● TASK
Go through the material under this sentence. Return every line holding "bacterioferretin".

● STUDY MATERIAL

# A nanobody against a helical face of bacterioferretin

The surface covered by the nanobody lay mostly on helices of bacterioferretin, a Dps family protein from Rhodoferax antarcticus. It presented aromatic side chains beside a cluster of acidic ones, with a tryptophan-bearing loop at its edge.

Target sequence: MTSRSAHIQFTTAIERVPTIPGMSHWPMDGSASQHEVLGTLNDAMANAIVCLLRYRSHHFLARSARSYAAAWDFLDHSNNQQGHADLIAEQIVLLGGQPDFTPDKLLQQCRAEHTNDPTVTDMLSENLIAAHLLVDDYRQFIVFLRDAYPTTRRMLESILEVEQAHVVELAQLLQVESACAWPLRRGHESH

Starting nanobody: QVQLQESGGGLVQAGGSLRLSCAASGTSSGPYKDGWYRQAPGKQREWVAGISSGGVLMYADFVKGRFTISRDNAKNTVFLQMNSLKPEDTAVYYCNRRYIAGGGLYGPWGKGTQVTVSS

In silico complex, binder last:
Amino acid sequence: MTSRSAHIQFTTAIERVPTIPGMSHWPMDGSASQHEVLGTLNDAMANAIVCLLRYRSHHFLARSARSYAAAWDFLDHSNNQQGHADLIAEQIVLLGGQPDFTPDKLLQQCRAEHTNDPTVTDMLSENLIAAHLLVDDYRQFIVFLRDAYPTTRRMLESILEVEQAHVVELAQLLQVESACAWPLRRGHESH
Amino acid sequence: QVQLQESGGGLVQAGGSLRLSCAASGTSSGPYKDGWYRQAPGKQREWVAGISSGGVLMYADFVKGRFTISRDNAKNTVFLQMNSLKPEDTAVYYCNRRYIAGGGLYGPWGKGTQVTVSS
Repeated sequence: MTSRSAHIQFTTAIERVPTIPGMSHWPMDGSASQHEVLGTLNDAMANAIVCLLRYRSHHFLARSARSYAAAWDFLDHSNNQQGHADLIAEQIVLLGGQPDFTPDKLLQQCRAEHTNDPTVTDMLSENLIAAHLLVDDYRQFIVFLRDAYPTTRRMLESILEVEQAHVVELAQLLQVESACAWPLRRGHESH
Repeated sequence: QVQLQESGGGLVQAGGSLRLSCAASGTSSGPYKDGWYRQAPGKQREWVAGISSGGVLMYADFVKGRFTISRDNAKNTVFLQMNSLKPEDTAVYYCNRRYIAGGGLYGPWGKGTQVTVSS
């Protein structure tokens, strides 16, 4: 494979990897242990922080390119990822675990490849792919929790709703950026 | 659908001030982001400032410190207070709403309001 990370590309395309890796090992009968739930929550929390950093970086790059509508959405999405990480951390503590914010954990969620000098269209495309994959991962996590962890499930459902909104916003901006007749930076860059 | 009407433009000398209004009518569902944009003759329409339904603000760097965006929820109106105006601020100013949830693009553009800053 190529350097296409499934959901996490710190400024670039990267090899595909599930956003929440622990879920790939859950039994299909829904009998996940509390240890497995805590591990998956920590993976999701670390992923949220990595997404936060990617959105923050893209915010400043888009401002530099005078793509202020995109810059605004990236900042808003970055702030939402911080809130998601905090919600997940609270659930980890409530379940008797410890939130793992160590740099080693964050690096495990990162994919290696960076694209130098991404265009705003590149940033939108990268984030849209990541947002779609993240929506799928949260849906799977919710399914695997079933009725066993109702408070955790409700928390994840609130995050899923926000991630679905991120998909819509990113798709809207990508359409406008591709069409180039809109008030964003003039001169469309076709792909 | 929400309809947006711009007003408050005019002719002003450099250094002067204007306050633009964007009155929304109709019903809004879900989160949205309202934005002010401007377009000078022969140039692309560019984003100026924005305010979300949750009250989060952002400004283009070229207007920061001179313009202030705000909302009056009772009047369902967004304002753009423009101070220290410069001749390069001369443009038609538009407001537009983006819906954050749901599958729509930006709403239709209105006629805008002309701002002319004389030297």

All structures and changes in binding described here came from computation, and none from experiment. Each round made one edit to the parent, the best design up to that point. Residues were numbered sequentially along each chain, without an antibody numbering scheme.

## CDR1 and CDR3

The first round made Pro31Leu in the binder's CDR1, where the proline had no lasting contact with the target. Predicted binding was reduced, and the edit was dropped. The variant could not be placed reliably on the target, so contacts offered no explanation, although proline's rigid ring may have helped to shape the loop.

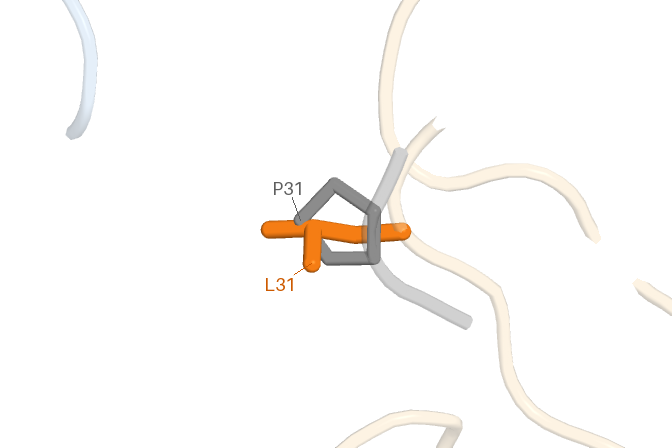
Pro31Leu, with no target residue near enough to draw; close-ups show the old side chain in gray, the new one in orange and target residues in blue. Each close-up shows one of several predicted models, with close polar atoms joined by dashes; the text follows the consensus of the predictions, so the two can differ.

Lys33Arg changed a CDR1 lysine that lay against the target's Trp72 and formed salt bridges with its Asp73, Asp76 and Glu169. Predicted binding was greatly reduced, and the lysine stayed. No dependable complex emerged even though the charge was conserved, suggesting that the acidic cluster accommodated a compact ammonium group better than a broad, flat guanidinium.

● TASK RESULT
# A nanobody against a helical face of bacterioferretin
The surface covered by the nanobody lay mostly on helices of bacterioferretin, a Dps family protein from Rhodoferax antarcticus. It presented aromatic side chains beside a cluster of acidic ones, with a tryptophan-bearing loop at its edge.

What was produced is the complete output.